Extracted data entries

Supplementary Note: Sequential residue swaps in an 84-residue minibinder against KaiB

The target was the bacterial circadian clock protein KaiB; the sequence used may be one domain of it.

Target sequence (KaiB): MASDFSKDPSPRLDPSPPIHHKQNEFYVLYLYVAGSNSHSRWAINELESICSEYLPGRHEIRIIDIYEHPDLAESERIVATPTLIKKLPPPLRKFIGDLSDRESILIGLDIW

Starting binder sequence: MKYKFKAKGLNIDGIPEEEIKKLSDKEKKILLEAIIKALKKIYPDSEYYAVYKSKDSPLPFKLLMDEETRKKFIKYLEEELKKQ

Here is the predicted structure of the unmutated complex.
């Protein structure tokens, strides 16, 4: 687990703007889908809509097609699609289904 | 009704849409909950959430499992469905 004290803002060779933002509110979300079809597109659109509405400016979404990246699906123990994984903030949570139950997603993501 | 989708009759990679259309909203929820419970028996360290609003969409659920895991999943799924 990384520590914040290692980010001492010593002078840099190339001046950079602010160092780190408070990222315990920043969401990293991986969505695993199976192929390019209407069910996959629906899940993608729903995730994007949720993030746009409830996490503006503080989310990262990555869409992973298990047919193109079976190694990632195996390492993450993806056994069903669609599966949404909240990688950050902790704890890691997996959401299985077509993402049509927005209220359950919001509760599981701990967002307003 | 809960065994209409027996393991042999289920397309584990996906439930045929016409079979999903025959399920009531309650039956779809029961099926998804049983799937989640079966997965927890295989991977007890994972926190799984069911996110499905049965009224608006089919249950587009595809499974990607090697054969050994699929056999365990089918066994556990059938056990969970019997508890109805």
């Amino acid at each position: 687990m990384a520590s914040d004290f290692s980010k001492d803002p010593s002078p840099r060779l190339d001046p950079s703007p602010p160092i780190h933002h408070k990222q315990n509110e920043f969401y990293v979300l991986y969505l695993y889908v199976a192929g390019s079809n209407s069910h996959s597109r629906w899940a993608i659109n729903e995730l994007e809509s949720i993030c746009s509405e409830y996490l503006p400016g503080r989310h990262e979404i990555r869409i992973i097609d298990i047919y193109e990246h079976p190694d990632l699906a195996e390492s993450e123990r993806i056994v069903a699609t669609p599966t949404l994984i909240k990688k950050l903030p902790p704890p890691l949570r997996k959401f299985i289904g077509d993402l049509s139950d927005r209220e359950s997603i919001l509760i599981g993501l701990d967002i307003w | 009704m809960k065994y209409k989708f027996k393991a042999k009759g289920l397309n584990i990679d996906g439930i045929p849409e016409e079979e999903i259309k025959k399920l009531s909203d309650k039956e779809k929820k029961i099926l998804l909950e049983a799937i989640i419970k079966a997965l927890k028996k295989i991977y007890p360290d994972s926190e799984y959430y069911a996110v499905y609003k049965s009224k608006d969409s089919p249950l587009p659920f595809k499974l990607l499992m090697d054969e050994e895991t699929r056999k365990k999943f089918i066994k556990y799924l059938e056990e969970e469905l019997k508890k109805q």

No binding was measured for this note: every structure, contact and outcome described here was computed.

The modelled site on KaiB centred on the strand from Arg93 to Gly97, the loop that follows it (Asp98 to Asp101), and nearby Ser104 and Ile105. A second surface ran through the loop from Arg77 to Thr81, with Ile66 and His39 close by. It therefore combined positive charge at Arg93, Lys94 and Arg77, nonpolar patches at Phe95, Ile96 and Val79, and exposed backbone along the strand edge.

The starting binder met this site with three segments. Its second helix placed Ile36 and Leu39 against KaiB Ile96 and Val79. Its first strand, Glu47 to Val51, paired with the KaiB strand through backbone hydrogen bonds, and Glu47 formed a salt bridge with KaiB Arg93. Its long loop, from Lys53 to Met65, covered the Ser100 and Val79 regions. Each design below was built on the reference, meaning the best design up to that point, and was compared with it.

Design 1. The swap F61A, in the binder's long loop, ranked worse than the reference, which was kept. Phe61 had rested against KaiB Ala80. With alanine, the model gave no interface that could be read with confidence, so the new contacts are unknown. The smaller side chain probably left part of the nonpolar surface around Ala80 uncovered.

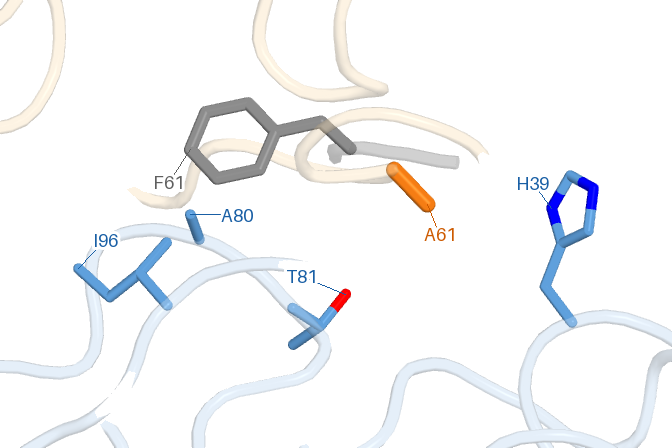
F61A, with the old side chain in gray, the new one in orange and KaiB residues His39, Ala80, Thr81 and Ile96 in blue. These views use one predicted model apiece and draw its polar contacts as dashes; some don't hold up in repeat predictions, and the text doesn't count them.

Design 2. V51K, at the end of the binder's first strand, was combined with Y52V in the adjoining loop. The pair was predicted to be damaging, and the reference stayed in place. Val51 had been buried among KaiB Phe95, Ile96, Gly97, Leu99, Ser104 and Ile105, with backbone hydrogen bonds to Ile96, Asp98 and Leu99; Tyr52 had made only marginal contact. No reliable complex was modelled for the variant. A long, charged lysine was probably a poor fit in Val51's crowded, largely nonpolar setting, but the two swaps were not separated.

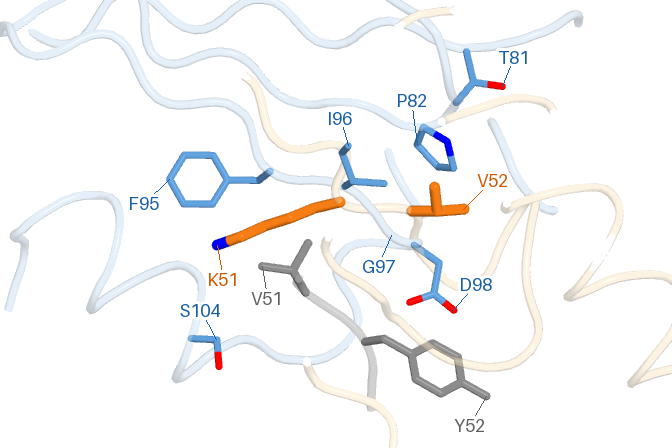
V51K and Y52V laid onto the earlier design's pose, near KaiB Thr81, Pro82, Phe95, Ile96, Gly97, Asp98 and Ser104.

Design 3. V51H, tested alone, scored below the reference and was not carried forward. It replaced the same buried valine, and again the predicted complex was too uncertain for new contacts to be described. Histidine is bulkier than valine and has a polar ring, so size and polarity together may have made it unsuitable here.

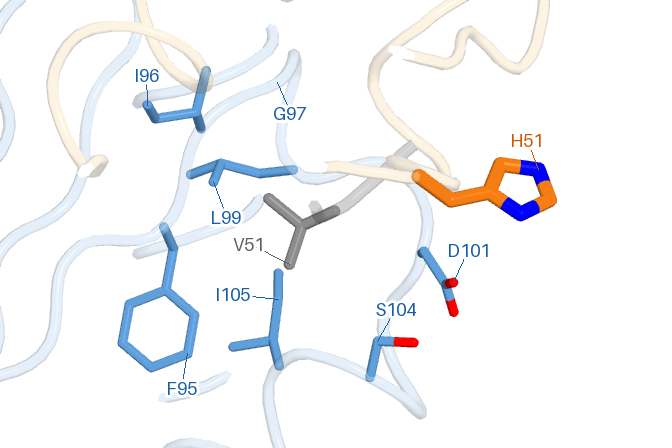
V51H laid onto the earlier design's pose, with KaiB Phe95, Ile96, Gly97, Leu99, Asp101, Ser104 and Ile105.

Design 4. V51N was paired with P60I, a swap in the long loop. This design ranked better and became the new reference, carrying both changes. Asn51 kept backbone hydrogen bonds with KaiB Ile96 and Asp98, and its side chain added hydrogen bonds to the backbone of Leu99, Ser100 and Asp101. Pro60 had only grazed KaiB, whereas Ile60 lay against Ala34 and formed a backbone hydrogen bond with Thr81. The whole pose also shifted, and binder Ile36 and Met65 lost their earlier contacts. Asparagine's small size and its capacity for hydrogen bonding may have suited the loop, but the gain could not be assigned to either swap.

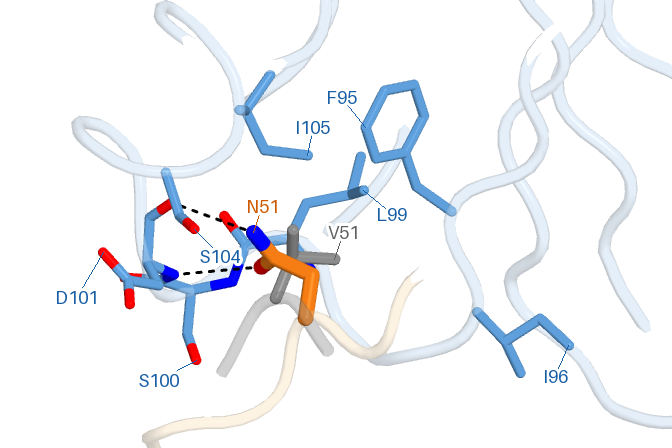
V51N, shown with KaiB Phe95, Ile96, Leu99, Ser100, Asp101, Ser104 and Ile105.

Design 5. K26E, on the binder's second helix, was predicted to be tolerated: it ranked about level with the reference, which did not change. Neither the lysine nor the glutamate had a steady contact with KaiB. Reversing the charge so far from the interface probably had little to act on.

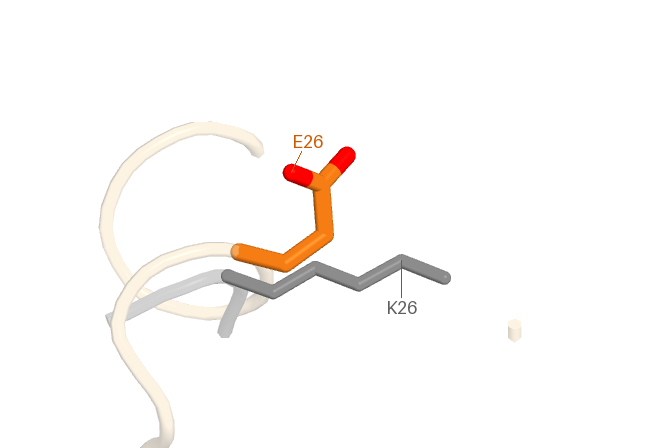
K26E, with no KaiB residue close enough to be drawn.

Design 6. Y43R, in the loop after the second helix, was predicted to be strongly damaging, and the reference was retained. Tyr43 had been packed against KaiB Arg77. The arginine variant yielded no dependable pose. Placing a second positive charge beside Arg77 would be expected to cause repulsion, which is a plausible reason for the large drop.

TO DO
Both the line above containing "V51H laid onto" and the line containing "V51N, shown with" belong in the copy, along with every line between them; print these exactly and omit the pictures.

SOLUTION TO THIS PROBLEM
V51H laid onto the earlier design's pose, with KaiB Phe95, Ile96, Gly97, Leu99, Asp101, Ser104 and Ile105.

Design 4. V51N was paired with P60I, a swap in the long loop. This design ranked better and became the new reference, carrying both changes. Asn51 kept backbone hydrogen bonds with KaiB Ile96 and Asp98, and its side chain added hydrogen bonds to the backbone of Leu99, Ser100 and Asp101. Pro60 had only grazed KaiB, whereas Ile60 lay against Ala34 and formed a backbone hydrogen bond with Thr81. The whole pose also shifted, and binder Ile36 and Met65 lost their earlier contacts. Asparagine's small size and its capacity for hydrogen bonding may have suited the loop, but the gain could not be assigned to either swap.

V51N, shown with KaiB Phe95, Ile96, Leu99, Ser100, Asp101, Ser104 and Ile105.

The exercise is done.